Curbing the rise of HIV drug resistance in low-income and middle-income countries: the role of dolutegravir-containing regimens
- PMID: 30902440
- PMCID: PMC7959884
- DOI: 10.1016/S1473-3099(18)30710-2
Curbing the rise of HIV drug resistance in low-income and middle-income countries: the role of dolutegravir-containing regimens
Abstract
To improve virological suppression and address the emerging threat of HIV drug resistance, many low-income and middle-income countries are moving away from non-nucleoside reverse transcriptase inhibitors (NNRTI) and transitioning to dolutegravir as part of a more affordable and standardised antiretroviral therapy (ART). Although this transition could decrease the effect of rising NNRTI resistance and yield improved ART outcomes, it also presents new challenges. First, current safety concerns for dolutegravir use in women of childbearing potential require alternative solutions. Second, pre-existing resistance to the co-administered nucleoside reverse transcriptase inhibitors might reduce effectiveness and durability of dolutegravir, particularly if there is scarce access to viral load tests to monitor treatment outcomes. Third, there is inadequate information on the genetic correlates of resistance to dolutegravir, particularly in patients infected with HIV-1 non-B subtypes. Finally, clinical management of patients with confirmed virological failure on a dolutegravir-based regimen can pose challenges because of uncertainty around whether dolutegravir resistance has actually developed and switching is needed, or whether only interventions to improve adherence without switching are sufficient. These considerations should be addressed to consolidate expected gains from widespread introduction of dolutegravir in low-income and middle-income countries.

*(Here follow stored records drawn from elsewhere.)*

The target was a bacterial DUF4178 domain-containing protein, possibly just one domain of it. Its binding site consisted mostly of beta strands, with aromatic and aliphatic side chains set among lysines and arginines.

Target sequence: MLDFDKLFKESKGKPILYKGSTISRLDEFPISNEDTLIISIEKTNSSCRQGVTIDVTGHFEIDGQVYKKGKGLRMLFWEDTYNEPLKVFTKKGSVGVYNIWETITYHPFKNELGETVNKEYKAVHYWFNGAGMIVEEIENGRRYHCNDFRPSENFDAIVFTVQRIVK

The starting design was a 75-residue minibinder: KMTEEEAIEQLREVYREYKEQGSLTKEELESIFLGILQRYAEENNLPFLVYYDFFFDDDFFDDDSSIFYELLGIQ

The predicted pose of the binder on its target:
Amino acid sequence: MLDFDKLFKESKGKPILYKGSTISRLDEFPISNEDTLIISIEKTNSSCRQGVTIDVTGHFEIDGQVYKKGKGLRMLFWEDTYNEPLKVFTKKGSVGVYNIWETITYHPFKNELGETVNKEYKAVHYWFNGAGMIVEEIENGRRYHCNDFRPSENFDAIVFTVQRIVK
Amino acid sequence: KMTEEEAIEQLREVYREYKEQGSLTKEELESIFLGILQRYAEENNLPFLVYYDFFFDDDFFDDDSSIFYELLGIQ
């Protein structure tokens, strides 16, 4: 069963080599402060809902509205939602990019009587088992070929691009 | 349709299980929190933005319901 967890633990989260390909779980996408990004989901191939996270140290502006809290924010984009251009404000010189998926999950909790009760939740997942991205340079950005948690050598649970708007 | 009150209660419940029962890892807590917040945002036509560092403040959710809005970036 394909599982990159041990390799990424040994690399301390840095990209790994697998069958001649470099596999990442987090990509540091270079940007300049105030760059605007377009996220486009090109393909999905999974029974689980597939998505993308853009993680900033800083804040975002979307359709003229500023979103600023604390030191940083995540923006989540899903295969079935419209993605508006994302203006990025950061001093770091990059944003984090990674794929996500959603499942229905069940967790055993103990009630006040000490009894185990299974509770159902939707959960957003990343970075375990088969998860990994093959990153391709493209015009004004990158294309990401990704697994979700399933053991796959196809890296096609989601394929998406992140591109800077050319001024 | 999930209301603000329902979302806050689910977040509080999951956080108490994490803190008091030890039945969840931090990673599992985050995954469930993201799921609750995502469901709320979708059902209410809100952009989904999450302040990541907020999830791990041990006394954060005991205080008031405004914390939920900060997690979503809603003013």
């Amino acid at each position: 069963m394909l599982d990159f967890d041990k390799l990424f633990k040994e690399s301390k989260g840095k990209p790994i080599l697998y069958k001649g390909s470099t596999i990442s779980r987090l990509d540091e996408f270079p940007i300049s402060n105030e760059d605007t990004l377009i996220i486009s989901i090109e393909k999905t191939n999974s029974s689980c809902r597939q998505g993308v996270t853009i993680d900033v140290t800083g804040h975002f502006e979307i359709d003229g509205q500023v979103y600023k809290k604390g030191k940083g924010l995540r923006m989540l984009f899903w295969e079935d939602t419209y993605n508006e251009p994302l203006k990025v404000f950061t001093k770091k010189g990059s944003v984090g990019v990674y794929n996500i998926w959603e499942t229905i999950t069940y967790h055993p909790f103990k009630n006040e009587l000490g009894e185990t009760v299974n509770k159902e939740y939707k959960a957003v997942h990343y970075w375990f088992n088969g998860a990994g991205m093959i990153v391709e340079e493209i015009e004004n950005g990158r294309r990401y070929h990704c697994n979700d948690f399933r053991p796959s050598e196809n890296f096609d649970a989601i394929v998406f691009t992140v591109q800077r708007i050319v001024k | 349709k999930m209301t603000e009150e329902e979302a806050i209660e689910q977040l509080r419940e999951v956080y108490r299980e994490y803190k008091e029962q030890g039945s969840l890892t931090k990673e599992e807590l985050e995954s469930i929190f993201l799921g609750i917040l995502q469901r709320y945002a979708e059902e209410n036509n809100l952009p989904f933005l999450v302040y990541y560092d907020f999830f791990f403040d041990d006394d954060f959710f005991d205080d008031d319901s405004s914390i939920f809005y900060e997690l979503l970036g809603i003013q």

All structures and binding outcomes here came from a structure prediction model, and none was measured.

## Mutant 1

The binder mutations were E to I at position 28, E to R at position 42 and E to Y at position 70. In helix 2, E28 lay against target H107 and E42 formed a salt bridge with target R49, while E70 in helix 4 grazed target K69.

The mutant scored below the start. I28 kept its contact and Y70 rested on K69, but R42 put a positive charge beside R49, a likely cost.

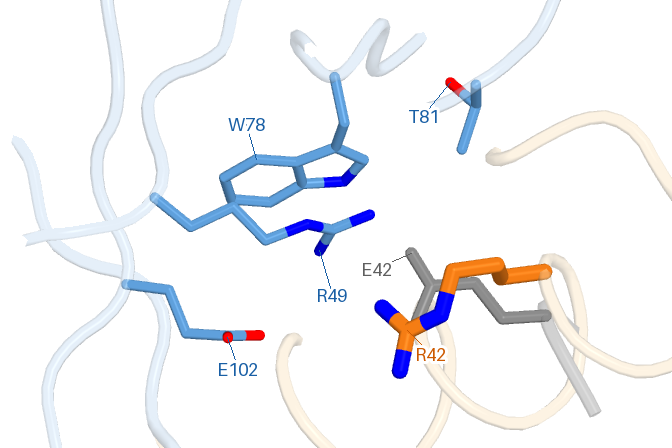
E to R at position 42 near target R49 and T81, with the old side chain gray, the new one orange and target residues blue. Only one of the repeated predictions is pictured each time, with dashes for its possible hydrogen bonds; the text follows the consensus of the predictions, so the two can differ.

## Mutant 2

Copyright © 2019 World Health Organization. Published by Elsevier Ltd/Inc/BV. All rights reserved. Published by Elsevier Ltd.. All rights reserved.
Conflict of interest statement
Declaration of interests
RWS has received grants from Gilead Sciences, Vela Diagnostics, and InSilixa; and personal fees from ViiV and Abbott Diagnostics, all outside the submitted work. RLH has received a research grant from Gilead Sciences, outside the submitted work. All other authors declare no competing interests. The views expressed in this Personal View are those of the authors and do not necessarily reflect those of the institutions for which they work.